Когда Михаил Афанасьевич вернулся к работе над уничтоженным романом, без черновиков, он твёрдо говорил: «Я всё помню». Роман не отпускал его до самого ухода: «Точно дьявол меня заколдовал»...
— Ну что же, — обратился к Мастеру Воланд с высоты своего коня, — все счета оплачены? Прощание совершилось?

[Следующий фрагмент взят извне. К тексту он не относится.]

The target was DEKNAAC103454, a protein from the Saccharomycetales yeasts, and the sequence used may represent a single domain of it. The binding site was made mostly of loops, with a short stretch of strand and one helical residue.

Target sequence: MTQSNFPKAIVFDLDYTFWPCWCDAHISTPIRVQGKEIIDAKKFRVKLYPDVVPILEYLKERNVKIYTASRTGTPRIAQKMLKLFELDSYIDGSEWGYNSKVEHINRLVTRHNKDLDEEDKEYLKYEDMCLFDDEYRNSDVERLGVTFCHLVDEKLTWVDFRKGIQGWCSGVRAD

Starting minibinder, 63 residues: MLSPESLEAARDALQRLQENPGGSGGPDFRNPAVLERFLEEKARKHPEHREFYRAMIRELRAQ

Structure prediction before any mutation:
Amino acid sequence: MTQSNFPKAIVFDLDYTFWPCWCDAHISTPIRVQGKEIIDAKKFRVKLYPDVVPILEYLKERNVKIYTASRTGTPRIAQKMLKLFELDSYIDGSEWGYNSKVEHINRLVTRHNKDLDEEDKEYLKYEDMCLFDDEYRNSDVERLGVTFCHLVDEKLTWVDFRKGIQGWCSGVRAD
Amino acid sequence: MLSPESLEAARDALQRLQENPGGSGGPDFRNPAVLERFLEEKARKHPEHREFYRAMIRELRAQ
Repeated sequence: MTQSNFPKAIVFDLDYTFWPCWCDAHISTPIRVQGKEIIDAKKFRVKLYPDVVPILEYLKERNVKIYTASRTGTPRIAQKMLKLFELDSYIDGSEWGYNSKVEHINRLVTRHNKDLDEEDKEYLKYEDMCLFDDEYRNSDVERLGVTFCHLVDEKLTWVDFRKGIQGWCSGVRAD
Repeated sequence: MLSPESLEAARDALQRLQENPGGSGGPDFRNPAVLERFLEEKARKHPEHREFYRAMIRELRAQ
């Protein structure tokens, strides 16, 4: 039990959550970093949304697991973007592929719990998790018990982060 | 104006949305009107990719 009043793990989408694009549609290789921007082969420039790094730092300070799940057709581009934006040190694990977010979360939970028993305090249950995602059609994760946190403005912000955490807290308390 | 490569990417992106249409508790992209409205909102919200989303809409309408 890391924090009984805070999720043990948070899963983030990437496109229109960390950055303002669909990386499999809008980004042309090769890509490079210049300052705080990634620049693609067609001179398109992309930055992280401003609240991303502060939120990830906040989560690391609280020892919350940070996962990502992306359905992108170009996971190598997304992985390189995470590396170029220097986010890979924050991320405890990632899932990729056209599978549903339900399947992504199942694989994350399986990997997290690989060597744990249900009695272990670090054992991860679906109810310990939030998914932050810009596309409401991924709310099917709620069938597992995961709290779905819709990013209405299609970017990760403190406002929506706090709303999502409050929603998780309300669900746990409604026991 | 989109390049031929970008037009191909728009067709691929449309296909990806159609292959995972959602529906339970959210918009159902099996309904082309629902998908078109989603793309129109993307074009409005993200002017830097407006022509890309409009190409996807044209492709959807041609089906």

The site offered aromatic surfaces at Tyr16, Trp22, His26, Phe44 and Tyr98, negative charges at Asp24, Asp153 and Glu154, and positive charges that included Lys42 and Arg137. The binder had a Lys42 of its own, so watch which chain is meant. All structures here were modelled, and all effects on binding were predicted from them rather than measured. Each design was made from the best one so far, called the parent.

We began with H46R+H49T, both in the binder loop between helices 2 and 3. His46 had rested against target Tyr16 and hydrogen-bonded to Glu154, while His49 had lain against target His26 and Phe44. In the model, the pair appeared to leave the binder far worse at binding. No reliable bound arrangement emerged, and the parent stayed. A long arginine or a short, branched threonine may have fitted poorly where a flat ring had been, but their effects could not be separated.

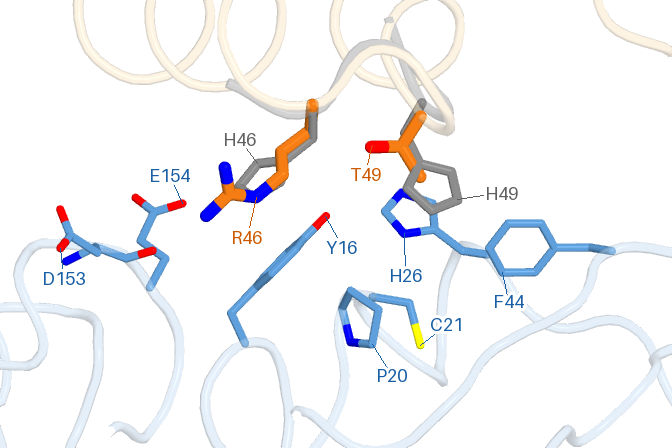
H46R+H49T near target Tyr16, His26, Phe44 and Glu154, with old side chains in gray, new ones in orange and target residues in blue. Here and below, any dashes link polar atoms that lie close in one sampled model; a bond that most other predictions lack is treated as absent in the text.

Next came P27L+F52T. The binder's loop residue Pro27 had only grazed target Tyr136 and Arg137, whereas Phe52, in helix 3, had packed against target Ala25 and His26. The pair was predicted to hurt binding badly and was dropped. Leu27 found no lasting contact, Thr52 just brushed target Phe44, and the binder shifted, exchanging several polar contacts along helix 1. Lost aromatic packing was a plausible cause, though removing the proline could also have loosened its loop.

— Да, совершилось, — ответил Мастер и, успокоившись, поглядел в лицо Воланду прямо и смело. Тут вдалеке за городом возникла темная точка и стала приближаться с невыносимой быстротой. Два-три мгновения, точка эта сверкнула, начала разрастаться. Явственно послышалось, что всхлипывает и ворчит воздух.
— Эге-ге, — сказал Коровьев, — это, по-видимому, нам хотят намекнуть, что мы излишне задержались здесь. А не разрешите ли мне, мессир, свистнуть еще раз?
— Нет, — ответил Воланд, — не разрешаю.
— Он поднял голову, всмотрелся в разрастающуюся с волшебной быстротою точку и добавил: — У него мужественное лицо, он правильно делает свое дело, и вообще все кончено здесь. Нам пора!
«Все кончено здесь» — и это было правдой.